Tali criteri comportano che l'accesso al risarcimento automatico è subordinato ad un criterio censuario, creando in tal modo un'illegittima disparità tra soggetti che abbiano subito la medesima perdita a seguito della liquidazione delle predette banche. Quanto alla misura relativa alla procedura arbitrale, alternativa alla richiesta di rimborso forfetario, non chiarendo le modalità in cui si svolgerà l'arbitrato, non consente ai risparmiatori di decidere quale procedura intraprendere e non consente al risparmiatore di accedere alla procedura di arbitrato, qualora la procedura per ottenere l'indennizzo forfetario non si concluda per mancanza dei requisiti o per l'impossibilità di reperire la documentazione richiesta. Essa soprattutto non prevede esplicitamente che l'accesso alle due procedure, di rimborso forfetario e di arbitrato, non precluda l'avvio o la prosecuzione di azioni risarcitorie, in sede civile o penale, nei confronti delle nuove banche o di altri soggetti, attentando quindi a quella che la nostra Costituzione, all’articolo 47, commi 1 e 2, ritiene una risorsa fondamentale per lo sviluppo della collettività, cioè il risparmio stesso. Sarebbe, viceversa, stato opportuno che, in contemporanea con l'adozione del decreto-legge, il Governo emanasse anche la disciplina secondaria di attuazione della procedura arbitrale, già prevista dalla legge di stabilità 2016 ed attesa ormai da mesi. Nell'incertezza circa il concreto funzionamento meccanismo arbitrale, gli investitori che possiedano i requisiti reddituali e patrimoniali previsti saranno indotti a scegliere la via del risarcimento automatico, rinunciando tuttavia, in tal caso, ad esercitare il loro diritto di ottenere il risarcimento integrale di tutte le perdite subite. 
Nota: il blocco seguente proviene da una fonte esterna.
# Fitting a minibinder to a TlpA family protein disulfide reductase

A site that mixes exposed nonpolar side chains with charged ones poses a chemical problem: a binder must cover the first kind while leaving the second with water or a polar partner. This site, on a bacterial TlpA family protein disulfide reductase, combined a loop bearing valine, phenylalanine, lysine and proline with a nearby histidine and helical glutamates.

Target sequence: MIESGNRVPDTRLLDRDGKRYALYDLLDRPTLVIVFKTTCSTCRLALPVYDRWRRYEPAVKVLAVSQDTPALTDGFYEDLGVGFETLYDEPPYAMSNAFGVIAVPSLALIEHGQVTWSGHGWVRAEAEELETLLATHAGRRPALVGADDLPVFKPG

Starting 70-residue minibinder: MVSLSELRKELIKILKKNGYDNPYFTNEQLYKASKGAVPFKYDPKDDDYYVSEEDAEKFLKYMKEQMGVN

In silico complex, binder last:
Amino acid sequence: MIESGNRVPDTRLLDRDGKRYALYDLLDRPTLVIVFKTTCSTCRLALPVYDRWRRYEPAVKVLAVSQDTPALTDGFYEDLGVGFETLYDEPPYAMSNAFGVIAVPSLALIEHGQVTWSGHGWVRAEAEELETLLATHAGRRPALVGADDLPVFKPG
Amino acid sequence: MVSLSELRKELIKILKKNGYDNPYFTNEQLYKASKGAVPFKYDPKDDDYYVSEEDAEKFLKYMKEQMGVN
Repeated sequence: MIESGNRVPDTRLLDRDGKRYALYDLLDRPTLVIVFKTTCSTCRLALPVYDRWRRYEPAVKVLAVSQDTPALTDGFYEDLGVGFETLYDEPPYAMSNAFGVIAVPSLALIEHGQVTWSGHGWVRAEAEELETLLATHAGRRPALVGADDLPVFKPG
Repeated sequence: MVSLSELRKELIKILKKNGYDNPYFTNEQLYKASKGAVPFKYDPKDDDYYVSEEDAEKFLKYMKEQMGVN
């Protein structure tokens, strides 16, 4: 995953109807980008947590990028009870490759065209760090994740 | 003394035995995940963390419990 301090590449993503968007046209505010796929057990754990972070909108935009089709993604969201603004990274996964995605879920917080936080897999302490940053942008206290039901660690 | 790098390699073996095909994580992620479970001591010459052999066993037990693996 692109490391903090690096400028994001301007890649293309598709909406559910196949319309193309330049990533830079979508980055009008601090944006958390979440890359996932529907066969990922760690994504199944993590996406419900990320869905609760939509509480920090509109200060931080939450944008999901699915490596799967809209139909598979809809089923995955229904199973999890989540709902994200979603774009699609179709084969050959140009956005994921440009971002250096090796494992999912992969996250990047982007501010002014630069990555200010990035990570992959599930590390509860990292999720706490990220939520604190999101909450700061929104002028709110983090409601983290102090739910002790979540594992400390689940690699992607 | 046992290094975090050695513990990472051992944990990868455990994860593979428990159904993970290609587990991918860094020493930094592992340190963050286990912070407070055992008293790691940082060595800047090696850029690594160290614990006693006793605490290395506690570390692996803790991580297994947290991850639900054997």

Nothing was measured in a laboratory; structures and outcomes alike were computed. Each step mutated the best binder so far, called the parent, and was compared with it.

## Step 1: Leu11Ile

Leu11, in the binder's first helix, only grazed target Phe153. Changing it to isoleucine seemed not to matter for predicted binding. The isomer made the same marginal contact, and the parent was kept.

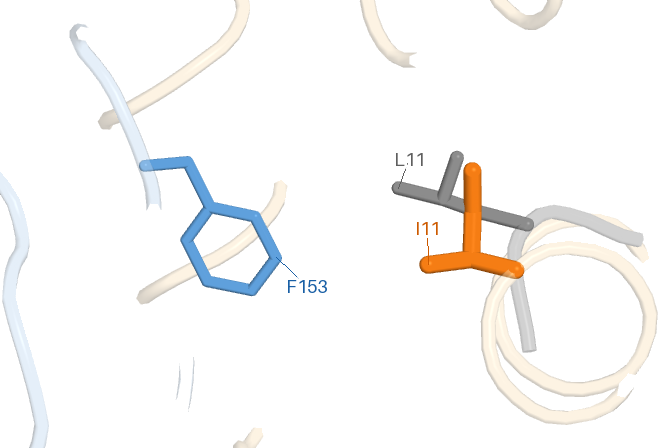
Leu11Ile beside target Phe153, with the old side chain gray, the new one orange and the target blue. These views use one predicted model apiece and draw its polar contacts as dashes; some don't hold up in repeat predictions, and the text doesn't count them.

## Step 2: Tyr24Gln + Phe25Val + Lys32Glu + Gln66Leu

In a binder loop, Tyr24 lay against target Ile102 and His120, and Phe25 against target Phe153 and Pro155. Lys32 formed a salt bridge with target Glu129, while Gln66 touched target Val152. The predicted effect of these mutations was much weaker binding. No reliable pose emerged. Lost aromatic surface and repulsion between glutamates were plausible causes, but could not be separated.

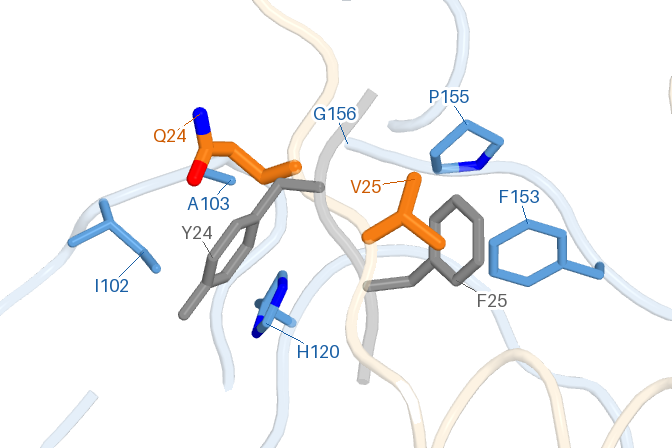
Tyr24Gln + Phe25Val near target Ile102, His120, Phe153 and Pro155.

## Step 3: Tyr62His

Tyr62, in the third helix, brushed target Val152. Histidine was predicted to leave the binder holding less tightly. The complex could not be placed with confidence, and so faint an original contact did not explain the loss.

Anche la tempistica prevista per la presentazione delle domande di risarcimento risulta alquanto penalizzante per il risparmiatore, e cioè sei mesi di tempo, che decorrono dalla data di conversione in legge del decreto e non, come sarebbe corretto, dall'emanazione dei decreti attuativi: un arco temporale che può in molti casi risultare insufficiente per produrre tutta la documentazione richiesta - conclude il deputato di Sinistra italiana -, soprattutto quando tutto questo richiede un adempimento non dipendente dall'istante ma dall’istituto di credito coinvolto".